Eiges is well worth exploring alongside similarly inclined composers such as Alexander Alexandrov (review review review), Sergei Bortkiewicz (review) and Issay Dobrowen (review), Further afield the English composers York Bowen (review review), R.S. Coke (review review) and Greville Cooke (review review), one way or another, plough a kindred landscape.
This is music that is aristocratic, confident and steeped in romantic endeavour and sentiment. It's also kindly in a way I sense but cannot define. Listen to the swirlingly big-hearted and richly endowed Sonata-Poems. The Medtner connection can be detected even in his choice of title: Sonata-Poem, Poème Idylle and Skazka but even if Eiges had chosen different titles the fellow feeling would have been clear. Listen to the Sonata-Poem No. 1 which rocks and lulls with Rachmaninovian ideas and treatments. This also surfaces in the Étude from the Op. 14 pieces. Paradoxically, only in the latest of these works do we encounter echoes of Chopin and an earlier tradition, especially that which manifests itself in the early works of Scriabin.
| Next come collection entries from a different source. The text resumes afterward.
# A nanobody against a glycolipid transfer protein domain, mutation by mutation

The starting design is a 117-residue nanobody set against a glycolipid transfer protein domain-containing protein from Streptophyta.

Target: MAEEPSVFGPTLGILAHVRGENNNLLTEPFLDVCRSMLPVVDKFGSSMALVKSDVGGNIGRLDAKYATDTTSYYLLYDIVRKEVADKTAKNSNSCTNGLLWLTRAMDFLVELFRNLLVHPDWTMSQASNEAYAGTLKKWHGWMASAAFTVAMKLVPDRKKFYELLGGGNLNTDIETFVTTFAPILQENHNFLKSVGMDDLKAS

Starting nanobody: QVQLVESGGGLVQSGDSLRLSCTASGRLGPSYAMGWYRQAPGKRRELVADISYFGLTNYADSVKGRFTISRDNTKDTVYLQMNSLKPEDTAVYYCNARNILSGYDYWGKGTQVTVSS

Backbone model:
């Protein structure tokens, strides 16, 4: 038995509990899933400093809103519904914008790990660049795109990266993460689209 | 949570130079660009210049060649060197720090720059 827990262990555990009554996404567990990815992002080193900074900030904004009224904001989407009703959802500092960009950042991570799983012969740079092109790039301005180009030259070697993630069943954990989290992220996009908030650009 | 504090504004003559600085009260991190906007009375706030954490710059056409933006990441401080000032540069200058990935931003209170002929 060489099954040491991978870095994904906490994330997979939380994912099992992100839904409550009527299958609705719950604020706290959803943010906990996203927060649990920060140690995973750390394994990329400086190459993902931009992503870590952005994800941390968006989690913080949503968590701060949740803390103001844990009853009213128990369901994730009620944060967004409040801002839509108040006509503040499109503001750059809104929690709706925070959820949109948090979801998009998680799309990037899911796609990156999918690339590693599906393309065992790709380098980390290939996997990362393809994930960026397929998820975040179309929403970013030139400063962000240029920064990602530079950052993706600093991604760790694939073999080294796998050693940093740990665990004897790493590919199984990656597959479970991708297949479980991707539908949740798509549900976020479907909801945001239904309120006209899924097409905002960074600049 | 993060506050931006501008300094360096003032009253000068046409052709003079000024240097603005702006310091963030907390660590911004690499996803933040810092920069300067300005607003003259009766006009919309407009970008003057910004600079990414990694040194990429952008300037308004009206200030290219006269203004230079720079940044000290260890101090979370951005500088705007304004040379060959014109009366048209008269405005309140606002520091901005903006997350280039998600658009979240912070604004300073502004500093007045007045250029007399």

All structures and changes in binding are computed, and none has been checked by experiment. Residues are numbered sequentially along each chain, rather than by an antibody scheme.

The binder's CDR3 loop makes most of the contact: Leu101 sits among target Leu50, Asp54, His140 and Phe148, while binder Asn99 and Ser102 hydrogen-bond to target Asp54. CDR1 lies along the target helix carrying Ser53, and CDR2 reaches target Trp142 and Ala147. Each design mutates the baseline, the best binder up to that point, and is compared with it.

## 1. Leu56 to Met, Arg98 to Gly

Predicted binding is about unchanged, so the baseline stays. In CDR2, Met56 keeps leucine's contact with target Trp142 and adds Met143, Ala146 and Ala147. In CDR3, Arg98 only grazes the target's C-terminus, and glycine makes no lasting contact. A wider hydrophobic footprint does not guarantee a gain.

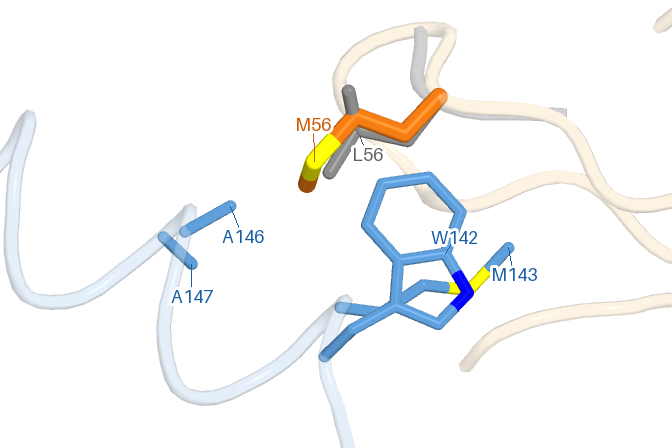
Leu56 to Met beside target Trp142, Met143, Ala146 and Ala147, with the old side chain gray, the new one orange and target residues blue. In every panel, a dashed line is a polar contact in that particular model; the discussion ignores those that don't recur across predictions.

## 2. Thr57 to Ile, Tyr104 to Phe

Before we leave this disc let me just remind readers of another Toccata/Powell CD which tracks a Baltic cousin of Eiges. The Latvian Jānis Mediņš has ways that are just as winning. Try his piano music on TOCC0097 (review).
This Eiges disc is superbly packaged and documented by Toccata. Jonathan Powell satisfies our curiosity about a composer whose music I had not until now ever heard and whose name was unknown to me. Toccata and Powell do these rare and treasurable things so well.